O noticiário específico sobre a seleção brasileira de futebol vem em pacotes prontos, porque os jornalistas só têm acesso ao protagonista liberado a cada dia pela assessoria de comunicação da CBF para a entrevista oficial. O que tem ajudado a imprensa é o fato de que o tema futebol avança rapidamente sobre a agenda nacional, o que obriga praticamente todo mundo a participar da conversação.

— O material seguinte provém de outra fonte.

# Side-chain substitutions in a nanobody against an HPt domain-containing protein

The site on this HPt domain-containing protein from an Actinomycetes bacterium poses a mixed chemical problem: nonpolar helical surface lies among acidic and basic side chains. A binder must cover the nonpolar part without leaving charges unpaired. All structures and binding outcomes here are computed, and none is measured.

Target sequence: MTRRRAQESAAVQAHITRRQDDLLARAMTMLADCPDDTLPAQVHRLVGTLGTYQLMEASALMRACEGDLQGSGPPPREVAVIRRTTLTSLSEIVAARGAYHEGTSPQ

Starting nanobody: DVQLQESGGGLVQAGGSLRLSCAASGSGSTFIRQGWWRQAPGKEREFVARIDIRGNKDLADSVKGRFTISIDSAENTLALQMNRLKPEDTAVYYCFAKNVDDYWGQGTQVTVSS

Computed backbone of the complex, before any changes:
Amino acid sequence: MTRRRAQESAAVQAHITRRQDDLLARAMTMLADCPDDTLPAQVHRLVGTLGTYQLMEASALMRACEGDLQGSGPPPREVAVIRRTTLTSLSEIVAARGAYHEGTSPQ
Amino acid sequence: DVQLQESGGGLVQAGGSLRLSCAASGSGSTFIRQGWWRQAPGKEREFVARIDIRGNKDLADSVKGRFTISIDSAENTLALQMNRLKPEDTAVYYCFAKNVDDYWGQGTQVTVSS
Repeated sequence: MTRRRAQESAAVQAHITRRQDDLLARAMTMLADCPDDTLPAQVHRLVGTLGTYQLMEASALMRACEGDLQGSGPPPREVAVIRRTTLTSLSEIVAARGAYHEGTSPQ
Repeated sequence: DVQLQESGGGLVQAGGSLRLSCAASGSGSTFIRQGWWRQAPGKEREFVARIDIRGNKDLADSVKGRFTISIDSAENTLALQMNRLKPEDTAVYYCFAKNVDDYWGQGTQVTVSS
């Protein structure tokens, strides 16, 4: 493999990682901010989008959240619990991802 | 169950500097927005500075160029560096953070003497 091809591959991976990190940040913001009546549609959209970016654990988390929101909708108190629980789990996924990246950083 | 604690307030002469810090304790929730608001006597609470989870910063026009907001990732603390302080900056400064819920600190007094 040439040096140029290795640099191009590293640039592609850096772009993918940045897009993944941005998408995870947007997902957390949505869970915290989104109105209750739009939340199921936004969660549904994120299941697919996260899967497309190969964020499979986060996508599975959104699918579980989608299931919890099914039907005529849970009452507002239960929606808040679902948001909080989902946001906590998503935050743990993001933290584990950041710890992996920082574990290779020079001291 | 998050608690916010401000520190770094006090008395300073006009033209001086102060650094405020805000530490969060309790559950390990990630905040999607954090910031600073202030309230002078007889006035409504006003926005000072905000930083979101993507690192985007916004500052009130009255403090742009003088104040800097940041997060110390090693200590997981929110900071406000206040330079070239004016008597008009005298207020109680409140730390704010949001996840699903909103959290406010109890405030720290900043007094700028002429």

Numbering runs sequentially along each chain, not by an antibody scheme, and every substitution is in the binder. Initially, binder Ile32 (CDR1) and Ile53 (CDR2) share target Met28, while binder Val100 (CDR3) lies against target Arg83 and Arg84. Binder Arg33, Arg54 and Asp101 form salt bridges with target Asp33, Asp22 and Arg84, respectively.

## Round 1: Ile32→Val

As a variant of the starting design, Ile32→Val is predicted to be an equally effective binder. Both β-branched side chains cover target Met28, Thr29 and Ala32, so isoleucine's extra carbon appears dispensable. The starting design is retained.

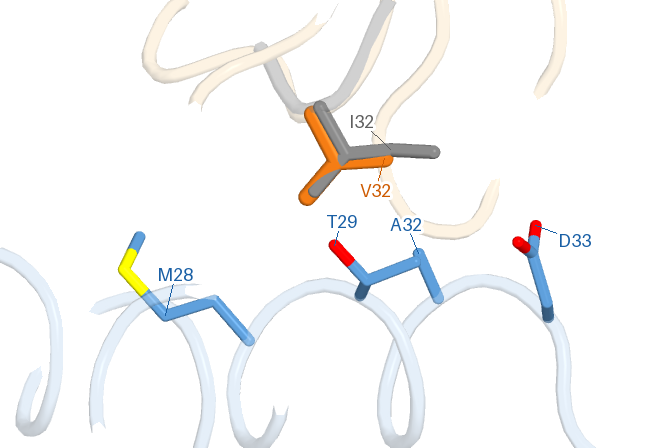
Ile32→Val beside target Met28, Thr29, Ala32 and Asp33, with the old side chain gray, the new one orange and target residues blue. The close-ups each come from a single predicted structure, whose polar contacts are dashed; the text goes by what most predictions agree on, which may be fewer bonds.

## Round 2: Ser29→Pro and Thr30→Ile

A presidente da República entra em campo em uma sucessão de entrevistas para afirmar que torceu pela equipe auriverde mesmo em 1970, quando estava presa pela ditadura militar, e que faria ainda menos sentido desejar o fracasso do time nacional em tempos democráticos. Ela aproveitou para ridicularizar a manchete do Estado de S.Paulo na semana passada (ver aqui), onde se dizia que o coletivo chamado Black Bloc iria contar com apoio da facção criminosa PCC para organizar protestos violentos durante a Copa.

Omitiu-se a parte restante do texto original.